Jim Shimabukuro, on 26 July 2009, at 8:05 am, said:
Thanks for the clarification, Carrie. I should’ve remembered this from your earlier articles Online Hybrid as Asynchronous, Co-present, and Remote and Adventures in Hybrid Teaching: The First Day Is the Hardest. Your courses are, indeed, unique. Still, the fact that you’re in San Francisco and the students are in Michigan tells me that the course is theoretically fully online — and the only major physical difference with other online classes is that the students happen to regularly gather in the same place at the same time, F2F, for sessions.
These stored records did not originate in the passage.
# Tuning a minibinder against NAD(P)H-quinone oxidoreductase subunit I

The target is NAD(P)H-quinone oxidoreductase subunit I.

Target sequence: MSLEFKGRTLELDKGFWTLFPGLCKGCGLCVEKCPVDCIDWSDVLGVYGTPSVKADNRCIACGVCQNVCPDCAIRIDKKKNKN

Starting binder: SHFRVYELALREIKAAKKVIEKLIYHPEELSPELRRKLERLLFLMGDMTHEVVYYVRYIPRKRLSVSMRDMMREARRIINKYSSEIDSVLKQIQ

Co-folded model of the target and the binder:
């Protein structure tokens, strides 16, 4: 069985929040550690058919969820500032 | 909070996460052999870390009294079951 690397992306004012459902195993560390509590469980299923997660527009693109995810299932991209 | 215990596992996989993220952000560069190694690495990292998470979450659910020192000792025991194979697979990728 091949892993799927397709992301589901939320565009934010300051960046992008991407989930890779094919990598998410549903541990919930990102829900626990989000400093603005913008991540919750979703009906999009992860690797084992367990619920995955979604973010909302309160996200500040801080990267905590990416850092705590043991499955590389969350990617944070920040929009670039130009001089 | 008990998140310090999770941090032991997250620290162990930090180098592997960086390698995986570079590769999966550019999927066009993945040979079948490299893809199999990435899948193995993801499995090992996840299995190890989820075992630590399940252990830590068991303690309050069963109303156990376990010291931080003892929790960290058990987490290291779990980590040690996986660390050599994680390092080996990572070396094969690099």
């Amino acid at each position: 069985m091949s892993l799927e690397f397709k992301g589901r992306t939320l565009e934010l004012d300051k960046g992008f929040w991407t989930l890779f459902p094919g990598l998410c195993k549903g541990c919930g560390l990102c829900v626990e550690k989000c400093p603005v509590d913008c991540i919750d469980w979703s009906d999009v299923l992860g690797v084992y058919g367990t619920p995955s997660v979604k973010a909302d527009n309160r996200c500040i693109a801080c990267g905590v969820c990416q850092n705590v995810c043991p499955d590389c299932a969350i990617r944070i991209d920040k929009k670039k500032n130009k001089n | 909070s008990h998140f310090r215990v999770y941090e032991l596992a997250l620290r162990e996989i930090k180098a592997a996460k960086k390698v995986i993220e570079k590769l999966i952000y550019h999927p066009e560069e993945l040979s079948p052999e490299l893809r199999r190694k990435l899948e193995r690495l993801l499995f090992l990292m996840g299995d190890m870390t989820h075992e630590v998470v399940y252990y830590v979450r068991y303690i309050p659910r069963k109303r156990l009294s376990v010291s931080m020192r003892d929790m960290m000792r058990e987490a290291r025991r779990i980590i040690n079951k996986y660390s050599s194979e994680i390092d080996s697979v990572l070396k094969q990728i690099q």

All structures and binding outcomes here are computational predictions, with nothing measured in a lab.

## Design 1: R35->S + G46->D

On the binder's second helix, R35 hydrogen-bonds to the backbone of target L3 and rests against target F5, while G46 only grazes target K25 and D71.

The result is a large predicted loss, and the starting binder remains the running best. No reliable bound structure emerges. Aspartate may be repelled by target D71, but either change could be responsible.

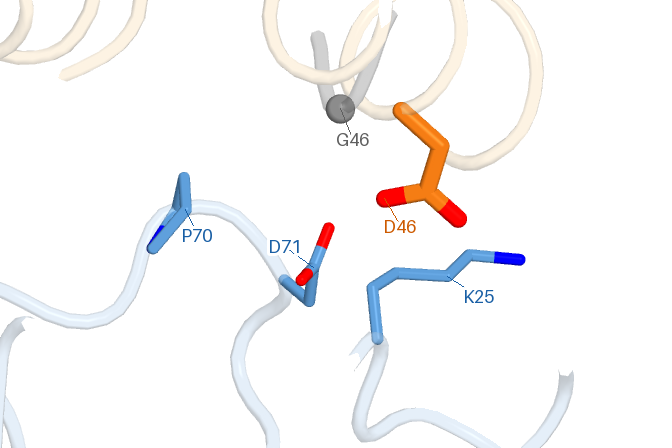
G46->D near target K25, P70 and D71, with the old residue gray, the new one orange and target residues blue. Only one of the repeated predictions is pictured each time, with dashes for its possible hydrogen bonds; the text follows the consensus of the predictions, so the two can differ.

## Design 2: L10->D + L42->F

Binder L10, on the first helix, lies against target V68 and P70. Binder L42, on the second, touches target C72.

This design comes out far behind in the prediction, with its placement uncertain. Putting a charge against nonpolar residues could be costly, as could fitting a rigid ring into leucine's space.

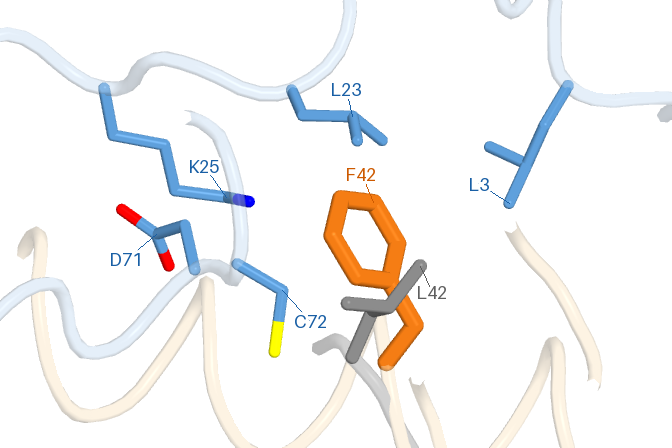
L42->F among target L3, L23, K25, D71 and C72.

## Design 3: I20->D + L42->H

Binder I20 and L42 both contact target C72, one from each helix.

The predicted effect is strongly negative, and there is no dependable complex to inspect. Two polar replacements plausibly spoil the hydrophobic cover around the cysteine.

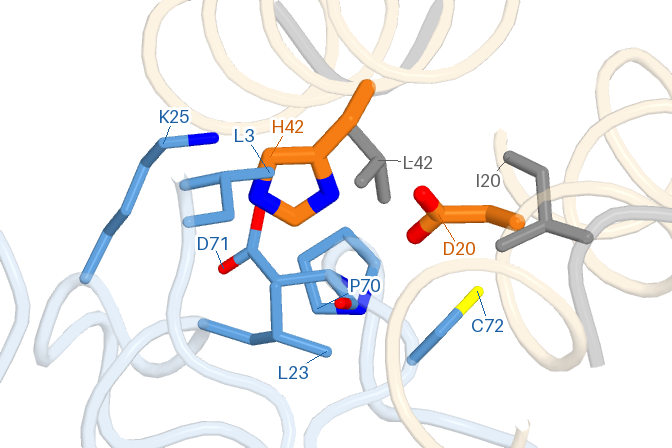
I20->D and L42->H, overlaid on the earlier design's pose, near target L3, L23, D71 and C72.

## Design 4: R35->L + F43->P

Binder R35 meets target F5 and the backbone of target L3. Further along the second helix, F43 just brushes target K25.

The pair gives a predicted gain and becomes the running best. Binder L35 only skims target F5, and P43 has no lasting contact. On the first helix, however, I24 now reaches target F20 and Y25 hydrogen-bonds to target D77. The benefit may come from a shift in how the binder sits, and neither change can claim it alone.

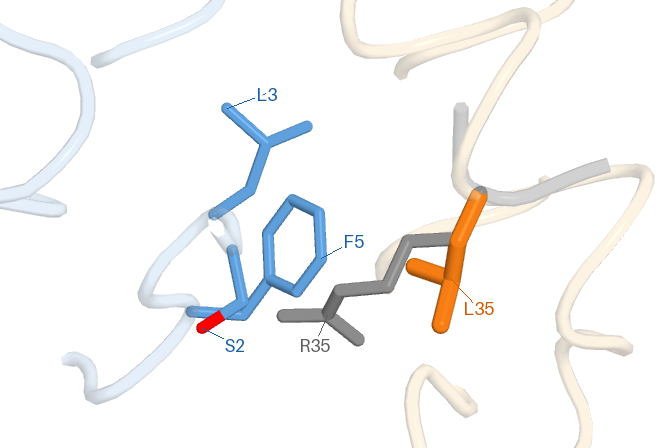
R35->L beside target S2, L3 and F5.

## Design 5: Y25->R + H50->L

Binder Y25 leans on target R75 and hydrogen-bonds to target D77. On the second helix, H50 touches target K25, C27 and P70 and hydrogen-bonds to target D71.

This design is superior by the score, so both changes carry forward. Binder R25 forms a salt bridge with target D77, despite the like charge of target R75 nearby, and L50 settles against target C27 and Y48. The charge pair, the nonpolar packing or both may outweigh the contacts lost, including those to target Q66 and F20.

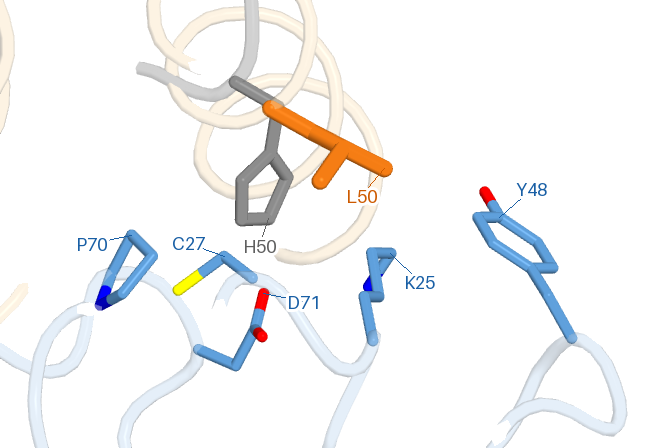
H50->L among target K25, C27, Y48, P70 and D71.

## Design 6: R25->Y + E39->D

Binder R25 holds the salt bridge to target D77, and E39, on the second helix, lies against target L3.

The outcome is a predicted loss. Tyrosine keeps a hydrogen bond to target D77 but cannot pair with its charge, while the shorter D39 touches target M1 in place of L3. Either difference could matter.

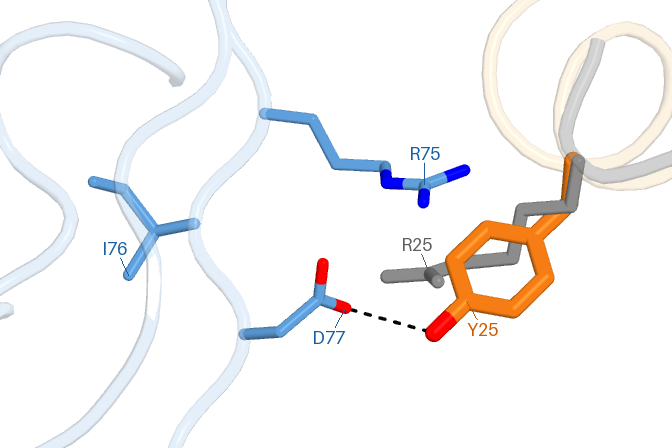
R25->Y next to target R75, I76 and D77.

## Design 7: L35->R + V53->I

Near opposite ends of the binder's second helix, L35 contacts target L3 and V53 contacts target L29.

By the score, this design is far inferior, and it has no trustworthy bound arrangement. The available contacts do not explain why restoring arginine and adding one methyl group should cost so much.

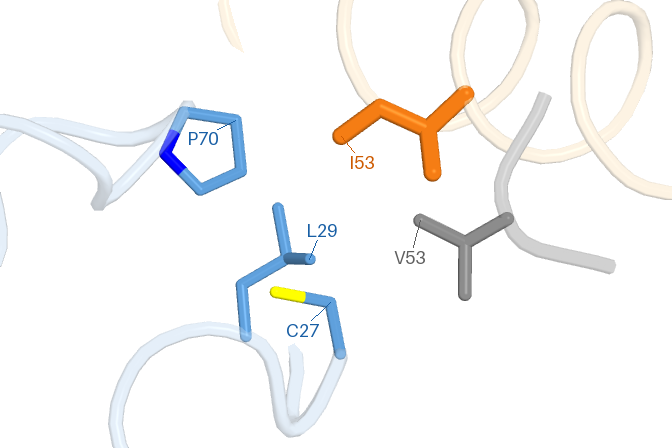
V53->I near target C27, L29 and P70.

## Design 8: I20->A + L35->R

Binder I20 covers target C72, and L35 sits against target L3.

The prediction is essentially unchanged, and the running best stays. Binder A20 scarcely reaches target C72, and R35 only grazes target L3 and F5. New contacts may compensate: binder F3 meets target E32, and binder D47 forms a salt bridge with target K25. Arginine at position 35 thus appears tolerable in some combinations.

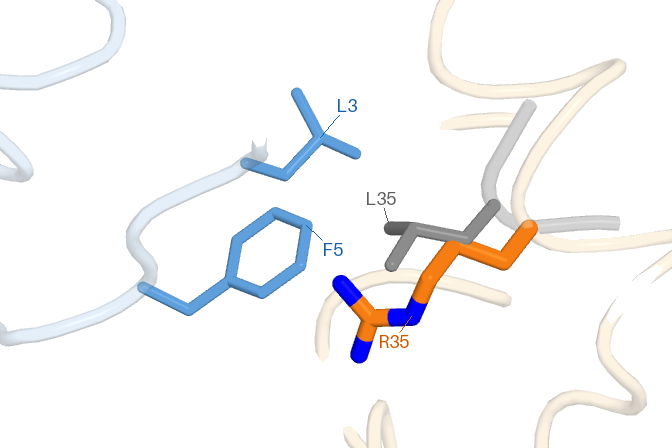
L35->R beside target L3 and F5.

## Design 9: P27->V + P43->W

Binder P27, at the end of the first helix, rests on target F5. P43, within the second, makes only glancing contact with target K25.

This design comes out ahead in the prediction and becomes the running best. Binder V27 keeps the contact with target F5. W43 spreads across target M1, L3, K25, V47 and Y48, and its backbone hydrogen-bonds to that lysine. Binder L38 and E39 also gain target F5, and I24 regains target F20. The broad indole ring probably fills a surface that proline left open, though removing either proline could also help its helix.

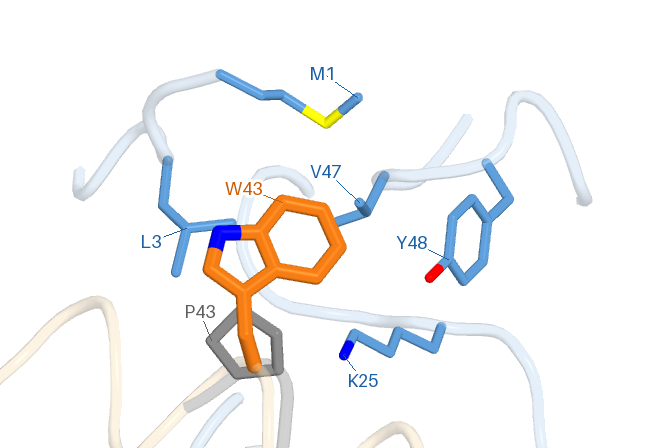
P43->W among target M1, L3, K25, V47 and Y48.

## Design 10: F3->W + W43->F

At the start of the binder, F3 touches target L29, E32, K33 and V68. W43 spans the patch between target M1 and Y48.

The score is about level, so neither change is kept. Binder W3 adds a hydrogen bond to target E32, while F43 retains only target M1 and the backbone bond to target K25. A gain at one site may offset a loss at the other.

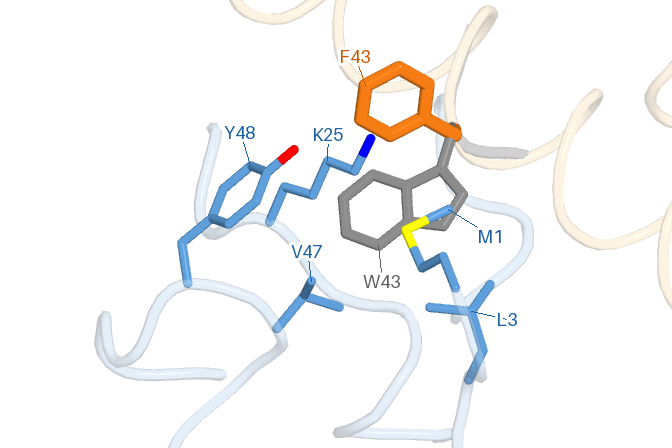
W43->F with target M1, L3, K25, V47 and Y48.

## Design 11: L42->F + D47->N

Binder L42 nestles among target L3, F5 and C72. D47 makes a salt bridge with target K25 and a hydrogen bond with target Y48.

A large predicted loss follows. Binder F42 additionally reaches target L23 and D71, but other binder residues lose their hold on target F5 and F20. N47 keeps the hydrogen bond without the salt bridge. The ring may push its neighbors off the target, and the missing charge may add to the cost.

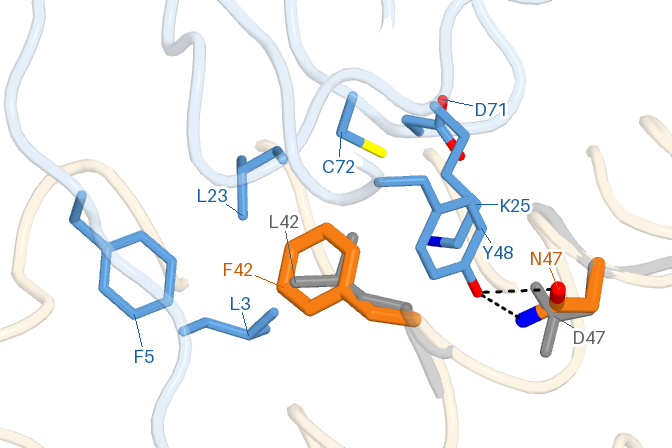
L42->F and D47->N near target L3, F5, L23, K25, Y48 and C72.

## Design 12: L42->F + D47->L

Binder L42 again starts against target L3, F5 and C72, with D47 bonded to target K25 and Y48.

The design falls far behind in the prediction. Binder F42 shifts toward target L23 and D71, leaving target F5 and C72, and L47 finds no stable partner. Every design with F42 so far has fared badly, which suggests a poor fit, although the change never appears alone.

They could just as easily be scattered throughout the world for instruction to occur, with their peer-to-peer interactions occurring virtually instead of F2F. However, I do realize that the students’ in-person interactions on site are qualitatively different from virtual interactions.
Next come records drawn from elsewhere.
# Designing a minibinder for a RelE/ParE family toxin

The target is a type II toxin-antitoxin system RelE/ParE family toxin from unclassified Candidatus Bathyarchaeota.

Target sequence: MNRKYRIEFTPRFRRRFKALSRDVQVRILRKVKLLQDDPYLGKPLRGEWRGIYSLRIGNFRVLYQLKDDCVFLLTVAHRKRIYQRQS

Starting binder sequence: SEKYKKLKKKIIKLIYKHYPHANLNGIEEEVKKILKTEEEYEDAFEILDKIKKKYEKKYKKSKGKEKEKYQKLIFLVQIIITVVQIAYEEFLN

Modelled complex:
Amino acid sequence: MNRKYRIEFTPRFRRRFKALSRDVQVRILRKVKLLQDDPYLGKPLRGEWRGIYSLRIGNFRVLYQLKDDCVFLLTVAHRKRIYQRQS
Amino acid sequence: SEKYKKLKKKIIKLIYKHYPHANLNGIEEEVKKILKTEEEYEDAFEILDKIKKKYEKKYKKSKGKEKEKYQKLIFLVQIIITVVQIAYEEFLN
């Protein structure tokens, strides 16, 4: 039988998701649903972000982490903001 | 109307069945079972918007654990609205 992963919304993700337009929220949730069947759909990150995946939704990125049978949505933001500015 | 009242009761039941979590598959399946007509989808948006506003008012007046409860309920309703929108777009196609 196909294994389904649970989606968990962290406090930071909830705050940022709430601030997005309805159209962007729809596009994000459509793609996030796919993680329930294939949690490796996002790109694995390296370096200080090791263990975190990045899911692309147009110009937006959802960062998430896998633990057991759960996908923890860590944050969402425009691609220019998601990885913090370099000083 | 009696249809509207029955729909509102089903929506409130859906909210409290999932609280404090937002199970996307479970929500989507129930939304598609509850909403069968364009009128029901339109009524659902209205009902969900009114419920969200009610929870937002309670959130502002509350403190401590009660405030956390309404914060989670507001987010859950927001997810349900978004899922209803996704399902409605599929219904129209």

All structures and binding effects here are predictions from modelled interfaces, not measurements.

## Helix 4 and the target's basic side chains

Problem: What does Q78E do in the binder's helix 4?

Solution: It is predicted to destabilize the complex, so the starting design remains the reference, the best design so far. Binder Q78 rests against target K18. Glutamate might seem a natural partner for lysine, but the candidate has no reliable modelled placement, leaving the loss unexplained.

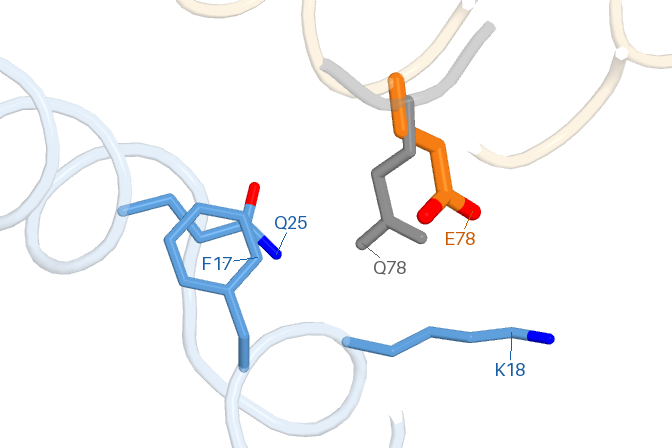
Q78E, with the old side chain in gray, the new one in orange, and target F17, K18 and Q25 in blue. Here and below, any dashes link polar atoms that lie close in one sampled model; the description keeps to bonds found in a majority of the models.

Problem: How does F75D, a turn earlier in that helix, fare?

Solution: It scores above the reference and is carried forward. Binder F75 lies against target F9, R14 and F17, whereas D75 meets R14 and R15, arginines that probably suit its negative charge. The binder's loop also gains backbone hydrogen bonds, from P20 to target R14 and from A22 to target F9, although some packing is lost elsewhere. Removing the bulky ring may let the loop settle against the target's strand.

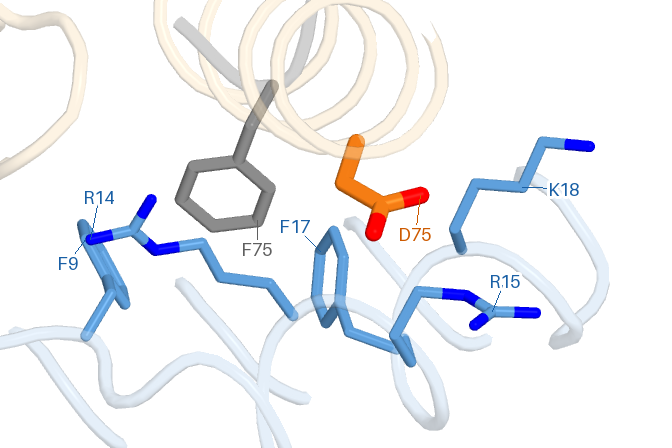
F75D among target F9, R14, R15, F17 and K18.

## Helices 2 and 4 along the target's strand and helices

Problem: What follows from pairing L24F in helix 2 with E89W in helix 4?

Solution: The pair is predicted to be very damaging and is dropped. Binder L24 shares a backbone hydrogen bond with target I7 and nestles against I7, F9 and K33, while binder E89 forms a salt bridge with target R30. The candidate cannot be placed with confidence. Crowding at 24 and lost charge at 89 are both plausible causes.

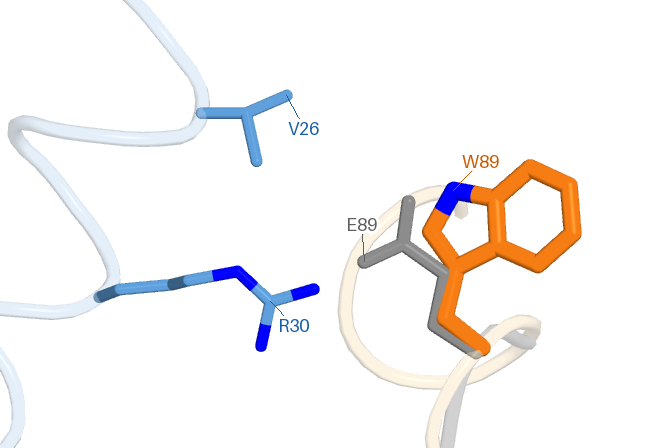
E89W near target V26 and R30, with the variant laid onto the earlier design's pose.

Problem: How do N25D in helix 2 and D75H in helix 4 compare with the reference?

Harry Keller, on 26 July 2009, at 1:16 pm, said:
Carrie, I still think you’ve got the right idea. The tools may be incomplete, but the direction is good. The real advantage for young people to go to universities lies in getting away from their home towns, meeting diverse people, making friendships that will be useful in the future, and stuff like that. As our network tools mature, those goals also may be achievable in online settings.
The courses are just an excuse these days because you can learn course content without “being there.” You may even learn it better.
I went to an atypical school and have to carefully avoid using my own experience as a guide most of the time. I did not obtain the advantages I listed above because: I lived at home; everyone was a nerd and most were white males, and I maintained contact with none of my schoolmates. I am ready to be corrected if I have misread the more usual university environment.